According to current state code books, and the state code of laws on the Internet, the provision was never repealed.

“Yeah, I’ve done that,” Wilkins said jokingly. “I’ve got it in my safe deposit box. I’ve got seven names because I think it will take at least that many people to do what I do.”

He suggested his list includes Christy Cox, his chief of staff. When informed Cox would not qualify because she does not live in his district, it was suggested that Wilkins put his wife, Susan, on the list.

“Yeah, we’ll give it to Susan,” he said.

Senate President Pro Tem Glenn McConnell, R-Charleston, considered to have a deep knowledge of state law and procedure, also had never heard of the obscure provision.

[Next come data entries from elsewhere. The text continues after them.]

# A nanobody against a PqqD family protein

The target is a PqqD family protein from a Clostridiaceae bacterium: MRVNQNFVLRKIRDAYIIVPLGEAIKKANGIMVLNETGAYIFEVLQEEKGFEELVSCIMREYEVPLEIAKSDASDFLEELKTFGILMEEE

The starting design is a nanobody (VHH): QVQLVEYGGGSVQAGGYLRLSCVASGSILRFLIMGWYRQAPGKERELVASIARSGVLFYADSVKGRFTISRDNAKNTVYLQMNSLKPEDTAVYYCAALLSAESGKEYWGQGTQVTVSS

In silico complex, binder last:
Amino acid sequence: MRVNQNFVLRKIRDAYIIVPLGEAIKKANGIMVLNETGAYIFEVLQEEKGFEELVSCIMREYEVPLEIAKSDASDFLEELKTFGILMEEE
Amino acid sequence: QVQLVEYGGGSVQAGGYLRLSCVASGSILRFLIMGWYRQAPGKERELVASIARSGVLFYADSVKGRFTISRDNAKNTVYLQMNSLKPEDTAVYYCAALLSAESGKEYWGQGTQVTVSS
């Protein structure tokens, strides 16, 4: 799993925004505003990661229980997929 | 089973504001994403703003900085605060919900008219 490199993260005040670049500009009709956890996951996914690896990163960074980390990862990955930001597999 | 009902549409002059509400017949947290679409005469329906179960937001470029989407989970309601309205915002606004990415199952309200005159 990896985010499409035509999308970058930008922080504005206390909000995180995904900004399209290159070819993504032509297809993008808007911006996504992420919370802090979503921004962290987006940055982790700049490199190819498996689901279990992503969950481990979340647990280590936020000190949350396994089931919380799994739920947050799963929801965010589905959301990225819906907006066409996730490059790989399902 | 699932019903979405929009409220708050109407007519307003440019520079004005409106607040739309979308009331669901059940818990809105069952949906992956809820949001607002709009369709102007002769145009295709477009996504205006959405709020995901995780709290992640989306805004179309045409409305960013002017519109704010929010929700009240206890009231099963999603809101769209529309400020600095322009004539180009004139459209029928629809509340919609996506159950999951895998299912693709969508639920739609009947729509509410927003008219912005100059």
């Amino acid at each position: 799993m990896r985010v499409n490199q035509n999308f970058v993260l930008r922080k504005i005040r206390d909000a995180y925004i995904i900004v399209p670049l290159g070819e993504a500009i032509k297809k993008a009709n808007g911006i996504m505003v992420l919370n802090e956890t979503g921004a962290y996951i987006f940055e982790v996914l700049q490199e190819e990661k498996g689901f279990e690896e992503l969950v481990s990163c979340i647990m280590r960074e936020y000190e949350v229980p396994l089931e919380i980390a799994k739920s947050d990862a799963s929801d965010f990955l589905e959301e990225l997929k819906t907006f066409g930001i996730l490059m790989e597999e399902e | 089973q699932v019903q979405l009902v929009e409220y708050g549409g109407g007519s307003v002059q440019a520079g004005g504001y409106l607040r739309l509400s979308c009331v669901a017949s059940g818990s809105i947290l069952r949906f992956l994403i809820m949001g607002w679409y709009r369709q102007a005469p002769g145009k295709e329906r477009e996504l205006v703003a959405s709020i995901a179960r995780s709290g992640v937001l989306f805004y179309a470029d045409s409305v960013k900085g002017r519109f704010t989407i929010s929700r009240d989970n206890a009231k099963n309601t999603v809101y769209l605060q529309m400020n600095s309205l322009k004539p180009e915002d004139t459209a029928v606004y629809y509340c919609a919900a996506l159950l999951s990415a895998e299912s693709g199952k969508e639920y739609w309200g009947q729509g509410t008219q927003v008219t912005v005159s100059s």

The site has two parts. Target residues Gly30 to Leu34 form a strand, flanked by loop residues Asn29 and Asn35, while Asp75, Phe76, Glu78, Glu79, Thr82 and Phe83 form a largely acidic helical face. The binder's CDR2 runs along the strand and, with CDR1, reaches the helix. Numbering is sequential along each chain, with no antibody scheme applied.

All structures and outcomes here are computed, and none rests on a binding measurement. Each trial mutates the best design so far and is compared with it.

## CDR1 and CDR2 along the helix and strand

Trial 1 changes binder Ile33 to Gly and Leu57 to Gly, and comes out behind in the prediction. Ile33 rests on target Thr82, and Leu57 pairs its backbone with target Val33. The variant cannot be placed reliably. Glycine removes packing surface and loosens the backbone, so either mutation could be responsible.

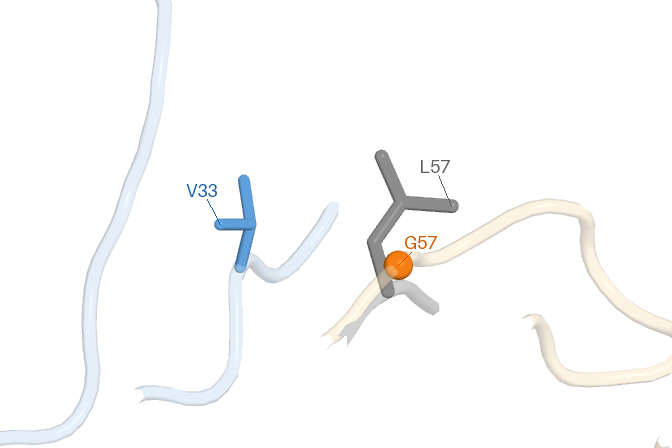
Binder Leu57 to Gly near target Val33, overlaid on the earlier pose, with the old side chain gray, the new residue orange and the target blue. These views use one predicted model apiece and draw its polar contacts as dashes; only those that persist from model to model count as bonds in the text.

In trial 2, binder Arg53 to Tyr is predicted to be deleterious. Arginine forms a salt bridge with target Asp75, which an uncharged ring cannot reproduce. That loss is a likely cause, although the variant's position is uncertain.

“You showed me something I’d never seen and never knew about,” McConnell said.

Senate Minority Leader John Land, D-Clarendon, was tickled to learn something new about state law.

“I thought I knew everything in that book,” he said, referring to the law book he was shown. “But I guess I don’t.”

IN TIMES OF FEAR

Most lawmakers assumed the law had been passed amid fears of a growing Communist threat in Cuba and worldwide nuclear proliferation during the Cold War.

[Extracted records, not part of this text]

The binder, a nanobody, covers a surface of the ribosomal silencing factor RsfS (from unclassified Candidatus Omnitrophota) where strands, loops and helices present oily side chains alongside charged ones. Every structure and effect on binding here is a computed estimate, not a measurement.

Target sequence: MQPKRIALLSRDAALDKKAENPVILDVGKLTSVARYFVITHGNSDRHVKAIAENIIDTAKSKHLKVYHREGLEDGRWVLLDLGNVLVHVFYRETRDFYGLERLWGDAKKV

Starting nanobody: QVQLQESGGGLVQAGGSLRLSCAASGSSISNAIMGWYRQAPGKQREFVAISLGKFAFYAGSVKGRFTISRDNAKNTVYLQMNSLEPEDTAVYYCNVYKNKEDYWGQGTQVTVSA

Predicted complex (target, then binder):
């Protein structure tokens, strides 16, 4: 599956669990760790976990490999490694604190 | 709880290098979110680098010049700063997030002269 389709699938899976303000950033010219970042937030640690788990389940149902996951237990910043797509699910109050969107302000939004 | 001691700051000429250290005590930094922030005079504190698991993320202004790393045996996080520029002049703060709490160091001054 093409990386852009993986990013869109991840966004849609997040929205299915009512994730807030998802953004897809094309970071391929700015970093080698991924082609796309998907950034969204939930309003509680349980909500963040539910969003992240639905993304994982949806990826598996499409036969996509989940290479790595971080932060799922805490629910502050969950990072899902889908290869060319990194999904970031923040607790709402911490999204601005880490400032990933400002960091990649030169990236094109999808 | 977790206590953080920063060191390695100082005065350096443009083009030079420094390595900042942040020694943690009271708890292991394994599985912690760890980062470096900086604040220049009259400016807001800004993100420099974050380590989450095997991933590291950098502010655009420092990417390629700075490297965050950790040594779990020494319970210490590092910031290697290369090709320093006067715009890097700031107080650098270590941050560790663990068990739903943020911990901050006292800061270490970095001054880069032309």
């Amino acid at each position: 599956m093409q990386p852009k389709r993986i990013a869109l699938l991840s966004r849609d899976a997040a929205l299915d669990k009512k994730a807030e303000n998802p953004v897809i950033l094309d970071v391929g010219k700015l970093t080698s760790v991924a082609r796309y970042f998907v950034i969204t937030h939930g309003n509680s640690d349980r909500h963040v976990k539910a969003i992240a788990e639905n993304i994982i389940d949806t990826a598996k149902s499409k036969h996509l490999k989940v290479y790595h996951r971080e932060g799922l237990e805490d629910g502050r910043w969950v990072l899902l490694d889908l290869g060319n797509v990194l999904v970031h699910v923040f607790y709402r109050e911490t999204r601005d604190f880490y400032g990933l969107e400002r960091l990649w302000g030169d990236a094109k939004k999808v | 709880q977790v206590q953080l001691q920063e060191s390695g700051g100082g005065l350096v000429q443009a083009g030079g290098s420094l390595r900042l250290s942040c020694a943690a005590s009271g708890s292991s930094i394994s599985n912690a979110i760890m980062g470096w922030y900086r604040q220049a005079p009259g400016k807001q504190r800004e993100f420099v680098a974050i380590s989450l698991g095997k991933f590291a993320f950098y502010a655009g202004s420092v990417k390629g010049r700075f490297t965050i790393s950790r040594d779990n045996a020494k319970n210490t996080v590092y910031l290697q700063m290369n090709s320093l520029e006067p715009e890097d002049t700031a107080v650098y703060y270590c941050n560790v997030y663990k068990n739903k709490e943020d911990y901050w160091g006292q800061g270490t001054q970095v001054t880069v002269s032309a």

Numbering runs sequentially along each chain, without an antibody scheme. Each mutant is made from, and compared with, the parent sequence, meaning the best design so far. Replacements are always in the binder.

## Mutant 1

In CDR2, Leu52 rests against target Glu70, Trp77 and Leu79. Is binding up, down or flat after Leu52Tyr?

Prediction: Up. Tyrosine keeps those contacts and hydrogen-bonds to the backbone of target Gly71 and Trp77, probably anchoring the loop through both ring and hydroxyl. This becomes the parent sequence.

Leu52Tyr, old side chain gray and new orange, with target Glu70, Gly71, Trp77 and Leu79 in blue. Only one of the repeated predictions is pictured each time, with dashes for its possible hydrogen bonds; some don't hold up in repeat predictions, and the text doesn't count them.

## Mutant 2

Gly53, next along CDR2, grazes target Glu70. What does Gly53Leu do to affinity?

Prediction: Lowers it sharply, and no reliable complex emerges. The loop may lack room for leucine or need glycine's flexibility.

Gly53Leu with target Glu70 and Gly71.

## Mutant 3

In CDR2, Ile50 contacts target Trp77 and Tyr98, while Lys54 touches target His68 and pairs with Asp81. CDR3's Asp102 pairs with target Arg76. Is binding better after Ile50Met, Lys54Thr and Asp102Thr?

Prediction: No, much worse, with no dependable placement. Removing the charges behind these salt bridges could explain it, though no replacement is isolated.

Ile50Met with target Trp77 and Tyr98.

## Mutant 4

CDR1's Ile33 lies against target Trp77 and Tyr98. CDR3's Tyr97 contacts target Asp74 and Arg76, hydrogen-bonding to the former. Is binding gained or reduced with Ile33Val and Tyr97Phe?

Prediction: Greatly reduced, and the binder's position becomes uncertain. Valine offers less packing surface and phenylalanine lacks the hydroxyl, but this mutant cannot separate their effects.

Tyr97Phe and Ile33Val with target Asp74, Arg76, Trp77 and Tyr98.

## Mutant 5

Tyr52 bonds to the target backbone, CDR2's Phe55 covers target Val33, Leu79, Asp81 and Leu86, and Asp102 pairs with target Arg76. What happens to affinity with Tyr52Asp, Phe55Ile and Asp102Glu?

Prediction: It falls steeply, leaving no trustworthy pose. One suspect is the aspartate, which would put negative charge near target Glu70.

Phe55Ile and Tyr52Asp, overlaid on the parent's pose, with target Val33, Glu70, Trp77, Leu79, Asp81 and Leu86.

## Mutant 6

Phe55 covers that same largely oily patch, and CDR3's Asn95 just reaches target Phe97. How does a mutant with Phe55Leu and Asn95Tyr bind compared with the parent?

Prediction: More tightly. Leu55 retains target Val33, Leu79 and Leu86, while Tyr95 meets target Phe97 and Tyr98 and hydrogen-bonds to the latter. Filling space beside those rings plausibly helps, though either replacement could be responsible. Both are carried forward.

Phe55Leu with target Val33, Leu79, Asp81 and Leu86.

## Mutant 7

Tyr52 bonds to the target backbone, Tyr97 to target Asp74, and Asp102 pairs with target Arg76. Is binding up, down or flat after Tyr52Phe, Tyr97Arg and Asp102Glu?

After facing the same query as his colleagues, Rep. John Graham Altman, R-Charleston, thought for a moment and declared that he remembered the act.

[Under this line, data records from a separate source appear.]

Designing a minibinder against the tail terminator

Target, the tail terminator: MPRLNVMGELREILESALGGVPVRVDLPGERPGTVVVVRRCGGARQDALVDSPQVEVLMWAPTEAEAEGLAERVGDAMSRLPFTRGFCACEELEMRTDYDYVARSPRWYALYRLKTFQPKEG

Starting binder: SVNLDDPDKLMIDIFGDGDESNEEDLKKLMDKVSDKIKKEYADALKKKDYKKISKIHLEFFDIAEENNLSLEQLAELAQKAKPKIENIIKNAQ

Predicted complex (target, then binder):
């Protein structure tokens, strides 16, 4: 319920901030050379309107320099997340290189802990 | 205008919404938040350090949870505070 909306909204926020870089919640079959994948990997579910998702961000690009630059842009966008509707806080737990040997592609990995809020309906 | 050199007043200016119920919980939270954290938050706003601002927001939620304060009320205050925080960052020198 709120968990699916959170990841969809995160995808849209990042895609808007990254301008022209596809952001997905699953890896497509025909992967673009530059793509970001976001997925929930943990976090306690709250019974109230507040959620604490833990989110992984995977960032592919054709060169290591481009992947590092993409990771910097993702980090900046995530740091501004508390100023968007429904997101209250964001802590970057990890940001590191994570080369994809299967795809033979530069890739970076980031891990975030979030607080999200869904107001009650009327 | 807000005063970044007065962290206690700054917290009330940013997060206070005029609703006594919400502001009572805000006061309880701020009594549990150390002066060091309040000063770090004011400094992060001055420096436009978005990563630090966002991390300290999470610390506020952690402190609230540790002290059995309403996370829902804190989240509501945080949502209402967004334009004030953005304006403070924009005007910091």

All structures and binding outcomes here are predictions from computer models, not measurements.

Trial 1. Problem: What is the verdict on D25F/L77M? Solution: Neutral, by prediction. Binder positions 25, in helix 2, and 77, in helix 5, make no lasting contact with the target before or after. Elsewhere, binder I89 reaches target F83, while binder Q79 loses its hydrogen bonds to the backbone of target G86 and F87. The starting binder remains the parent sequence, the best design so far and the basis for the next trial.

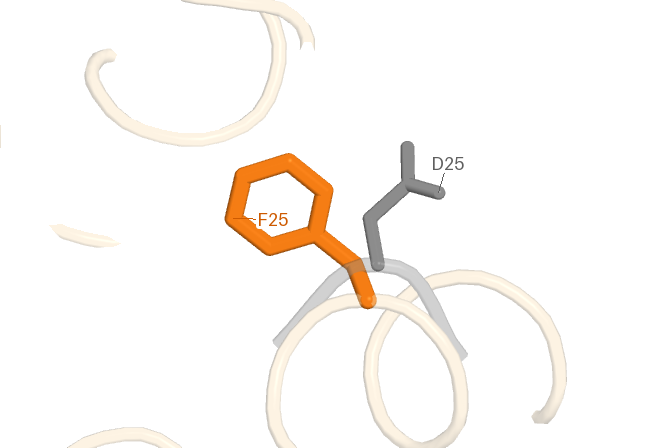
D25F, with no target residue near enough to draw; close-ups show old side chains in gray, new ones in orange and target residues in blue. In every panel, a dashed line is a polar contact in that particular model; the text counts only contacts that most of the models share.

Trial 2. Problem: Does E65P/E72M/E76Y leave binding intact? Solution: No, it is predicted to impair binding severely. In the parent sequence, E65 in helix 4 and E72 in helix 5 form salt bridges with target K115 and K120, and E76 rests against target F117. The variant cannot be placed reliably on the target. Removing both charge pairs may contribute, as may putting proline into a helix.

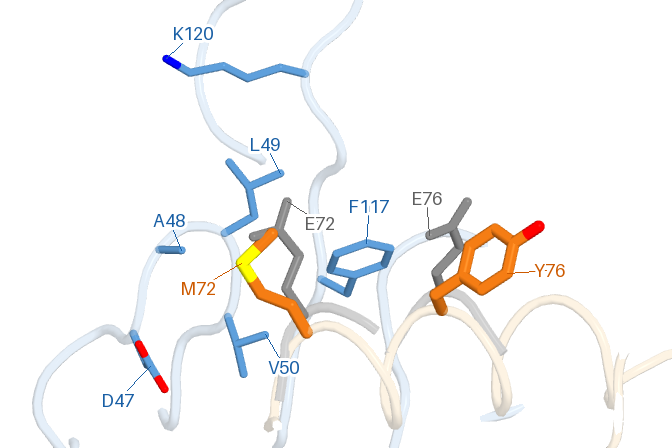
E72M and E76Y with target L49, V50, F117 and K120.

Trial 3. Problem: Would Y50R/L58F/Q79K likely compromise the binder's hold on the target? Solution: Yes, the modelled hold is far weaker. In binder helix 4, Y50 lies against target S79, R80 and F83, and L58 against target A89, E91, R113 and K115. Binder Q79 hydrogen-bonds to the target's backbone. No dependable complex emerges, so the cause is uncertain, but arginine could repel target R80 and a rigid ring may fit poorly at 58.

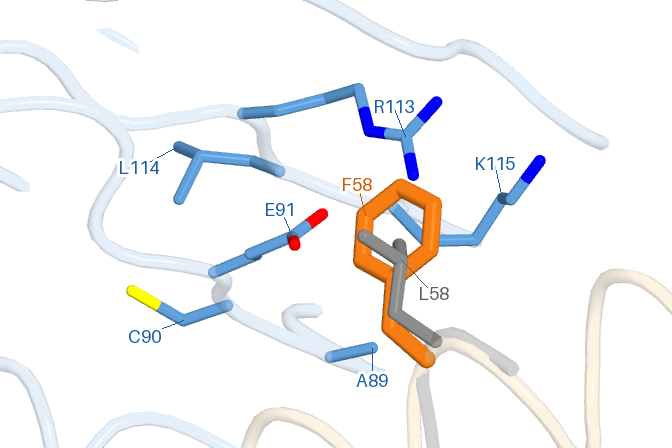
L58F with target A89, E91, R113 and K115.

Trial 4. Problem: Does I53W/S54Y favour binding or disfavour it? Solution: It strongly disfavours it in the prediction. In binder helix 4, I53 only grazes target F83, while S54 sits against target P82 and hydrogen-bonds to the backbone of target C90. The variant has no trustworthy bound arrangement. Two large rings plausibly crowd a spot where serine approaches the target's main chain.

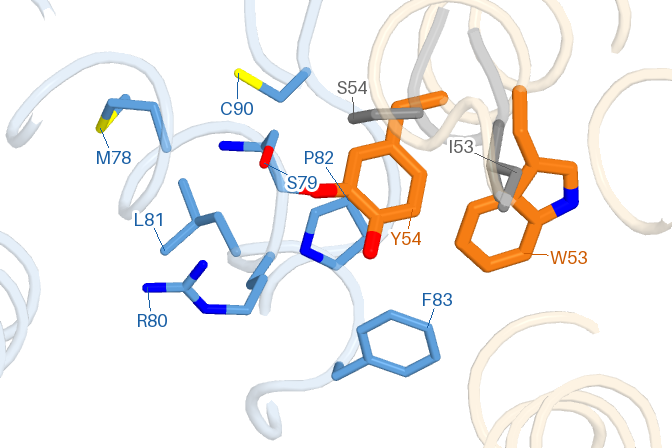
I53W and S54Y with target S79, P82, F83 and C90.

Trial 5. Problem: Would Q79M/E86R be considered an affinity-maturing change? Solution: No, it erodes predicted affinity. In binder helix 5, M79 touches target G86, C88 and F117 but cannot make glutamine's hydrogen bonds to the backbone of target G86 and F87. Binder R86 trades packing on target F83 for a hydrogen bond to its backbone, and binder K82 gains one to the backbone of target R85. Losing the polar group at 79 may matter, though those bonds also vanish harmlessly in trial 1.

In 1962, Altman was press secretary to then-Gov. Fritz Hollings.

“We were crazy over fallout shelters,” Altman said. “This was crazy times. You just don’t know.”

As the Legislature returned to work in January 1962, headlines in The State warned that “Red Agents Paid Visits To Clemson” and “State Laws Recommended to Combat Red Activity.”

USC history professor Dan Carter said he was not familiar with the law but did recall the worries of the time.

“I can remember it very vividly,” said Carter, a graduate student in Wisconsin during the Cuban Missile Crisis of fall 1962.

“My parents called three nights in a row,” Carter said. “I was 1,100 miles from home. They were convinced the missiles were going to start flying.”

The law, Carter said, “has to be a response” to Cold War fears.

In the post-9/11 world, with renewed fears of attack and concerns about the continuity of government, the law might have new relevance.

But Sen. John Hawkins, R-Spartanburg, who said the law is “an anachronism,” rejects a “post-9/11 bunker mentality. This nation is going to be safer. We can take ourselves a little too seriously down here.”

JUST AS WELL

S.C. lawmakers are not alone in this case. Several other states have similar laws.

Delaware first adopted the provision in 1953, Louisiana, in 1963. Texas adopted it in 1985, and South Dakota considered a similar bill in 2003.

USC law professor Eldon Wedlock said he cannot imagine the provision would ever survive scrutiny by the courts. He and McConnell agree that because the state constitution bestows the powers of an office only to the person elected, the act is probably unconstitutional.

That’s just as well, said Rep. Gilda Cobb-Hunter, D-Orangeburg, who did not relish having to put together such a list.

“I don’t know anybody who’d want the job,” she said.